The Berlin Wall Trail (or mauerweg in German) is an approximately 160-kilometre-long cycle and pedestrian hiking trail which takes the course of the Berlin Wall. The route was championed by Michael Cramer, a member of the Green Party in of Berlin's Abgeordnetenhaus (House of Representatives) and opened in 2004. Cyclists and pedestrians can follow a double row of cobblestones that have the metal plaque inscribed with "Berliner Mauer 1961-1989". The wall runs along the former post path of the border troops of the GDR.

==Historical Background==
After the end of World War two, the capital Berlin was subdivided between the four allied powers and white lines on the asphalt split the city into four sectors.
- France - (NW),
- England - (W)
- USA - (SW)
- USSR - (E)

The three allied powers on the western side of the city, use former administrative boundaries as reference points. Ten enclaves are part of the Federal Republic, and receive Marshall Aid from the USA. While on the eastern side of Berlin, the German Democratic Republic (GDR) is transformed (under Stalinism) into a workers and peasant state.

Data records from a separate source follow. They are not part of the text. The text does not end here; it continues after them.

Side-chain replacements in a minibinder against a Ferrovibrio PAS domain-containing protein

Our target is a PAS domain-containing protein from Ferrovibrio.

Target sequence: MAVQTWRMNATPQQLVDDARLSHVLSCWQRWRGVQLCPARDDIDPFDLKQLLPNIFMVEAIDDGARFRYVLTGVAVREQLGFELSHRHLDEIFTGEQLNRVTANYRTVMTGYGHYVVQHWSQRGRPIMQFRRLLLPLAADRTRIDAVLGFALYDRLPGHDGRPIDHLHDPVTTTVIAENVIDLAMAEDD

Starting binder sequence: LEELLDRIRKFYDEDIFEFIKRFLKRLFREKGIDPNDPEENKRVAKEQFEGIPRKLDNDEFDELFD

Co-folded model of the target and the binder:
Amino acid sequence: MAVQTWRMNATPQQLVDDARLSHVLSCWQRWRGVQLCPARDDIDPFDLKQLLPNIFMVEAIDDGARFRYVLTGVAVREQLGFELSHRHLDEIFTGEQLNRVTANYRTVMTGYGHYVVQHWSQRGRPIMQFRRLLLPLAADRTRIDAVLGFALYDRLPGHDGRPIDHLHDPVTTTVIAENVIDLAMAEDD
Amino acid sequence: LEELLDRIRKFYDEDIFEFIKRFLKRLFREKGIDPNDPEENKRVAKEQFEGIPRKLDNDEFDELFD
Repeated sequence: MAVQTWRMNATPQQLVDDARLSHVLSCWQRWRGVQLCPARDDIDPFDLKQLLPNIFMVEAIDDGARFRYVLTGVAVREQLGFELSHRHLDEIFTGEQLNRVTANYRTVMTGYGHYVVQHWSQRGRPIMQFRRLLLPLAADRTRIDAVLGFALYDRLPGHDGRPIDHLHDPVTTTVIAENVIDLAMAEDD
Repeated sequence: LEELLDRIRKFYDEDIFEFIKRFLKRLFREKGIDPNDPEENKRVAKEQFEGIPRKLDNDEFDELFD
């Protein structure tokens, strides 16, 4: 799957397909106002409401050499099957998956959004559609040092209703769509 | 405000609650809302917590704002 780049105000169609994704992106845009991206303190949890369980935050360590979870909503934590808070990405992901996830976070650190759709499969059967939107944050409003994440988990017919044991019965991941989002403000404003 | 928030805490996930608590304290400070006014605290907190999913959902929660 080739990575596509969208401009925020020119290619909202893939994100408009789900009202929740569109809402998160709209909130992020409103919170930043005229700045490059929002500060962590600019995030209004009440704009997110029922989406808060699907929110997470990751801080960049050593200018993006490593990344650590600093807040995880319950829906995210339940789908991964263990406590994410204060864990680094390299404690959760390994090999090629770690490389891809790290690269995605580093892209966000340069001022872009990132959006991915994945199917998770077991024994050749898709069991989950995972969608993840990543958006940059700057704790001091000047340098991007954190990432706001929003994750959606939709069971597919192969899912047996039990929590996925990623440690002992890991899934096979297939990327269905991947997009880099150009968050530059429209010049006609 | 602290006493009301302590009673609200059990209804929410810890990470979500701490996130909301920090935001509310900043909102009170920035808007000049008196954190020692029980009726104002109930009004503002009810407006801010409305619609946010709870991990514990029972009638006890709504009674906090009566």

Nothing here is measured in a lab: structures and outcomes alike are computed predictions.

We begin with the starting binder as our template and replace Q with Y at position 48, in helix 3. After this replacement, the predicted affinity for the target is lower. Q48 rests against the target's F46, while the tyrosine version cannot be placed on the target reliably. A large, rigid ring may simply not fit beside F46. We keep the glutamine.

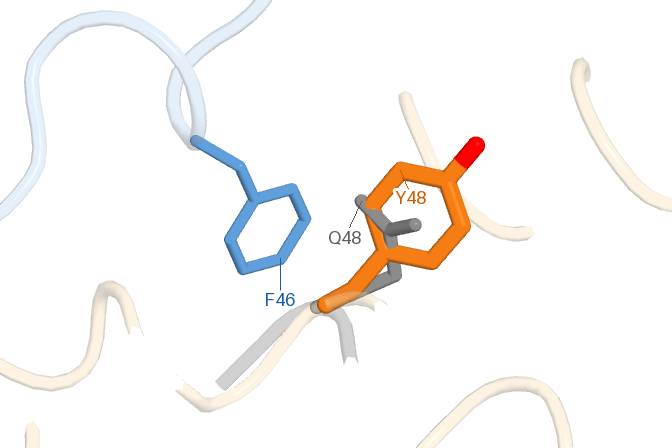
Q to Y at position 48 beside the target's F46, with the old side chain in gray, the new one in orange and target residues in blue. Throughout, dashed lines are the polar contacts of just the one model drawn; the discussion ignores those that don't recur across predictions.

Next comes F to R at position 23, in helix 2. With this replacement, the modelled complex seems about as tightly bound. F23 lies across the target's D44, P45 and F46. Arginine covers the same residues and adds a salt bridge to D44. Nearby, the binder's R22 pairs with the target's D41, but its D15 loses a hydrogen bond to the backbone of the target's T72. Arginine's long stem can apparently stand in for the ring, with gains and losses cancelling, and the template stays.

On August 13, 1961, East German border troops sealed off the eastern part of Berlin from the western sectors. What begins as a barbed-wire barrier quickly grows into a wall with a death strip, that runs right through the city. On the he 9 November 1989, the border was accidentally re-opened when Günter Schabowski, announced in front of the media, that East German citizens could apply for permission to travel abroad without having to meet the previous requirements for those trips. As a result, thousands of East Berliners began proceeding to the six border crossings along the Berlin Wall and demanded to be let through.

==Berlin Re-united==
On 1 July 1990, an economic and monetary union of the two German states and the complete dismanting of border controls and barriers began. The patrol paths,became freely accessible along almost its entire length. Initiatives were launched by environmentalists and cycling associations preserve and restore the open spaces along the undeveloped strip of land surrounding West Berlin. While local residents and municipal representatives had concerns about public safety and preferred the rapid demolition of the pathway. The wall and the patrol strip were built over, especially in the inner city. From 2000, Interest in preserving the site grew and annual "Wall walks" became a common practice. Access to the Mauerweg still remains contested, although cyclists (from 2007) are now permitted to follow the trail.
==Points of Interest==

===Checkpoint Charlie===
Checkpoint C (better known as Checkpoint Charlie) on Friedrichstraße was the most renowned Berlin Wall crossing point, since it was used by diplomats and foreigners who needed to cross to East Berlin.
===Potsdamer Platz===
The Berlin Wall was built along Ebertstraße and a tip of land, belonging to the GDR was cut off. Lenné Dreieck became a triangle of no mans land, situated between the Soviet, British and American sectors.
===Bernauer Straße===
Bernauer Straße was a dividing line between two communities. This memorial follows its route and combines a green park, a walkway, wall memorials and a documentation/visitor centre. A reconstructed border fortifications can also be seen from the centre.
===Invalidenstraße===
Invalidenstraße had a border crossing on the Berlin–Spandau Shipping Canal. It was at Humboldt harbour where Günter Litfin hopped into the canal, on the 24 August 1961. He was shot, attempting to escape. It was also on Invalidenstraße, on the 9th of November, 1989, that a handful of West Berliners entered into East Berlin and stormed the Brandenburg Gate.

==Sustainability==
The ongoing maintenance, upgrades and development of the Berliner Mauerweg has been contentious and funding (at times) has been insufficient. Budget lines have ensured that €12.39 million is available until 2026. With 90% provided by the Department for Economics, Energy and Public Enterprises and 90% provided by the Department for Mobility, Transport, Climate Protection and the Environment.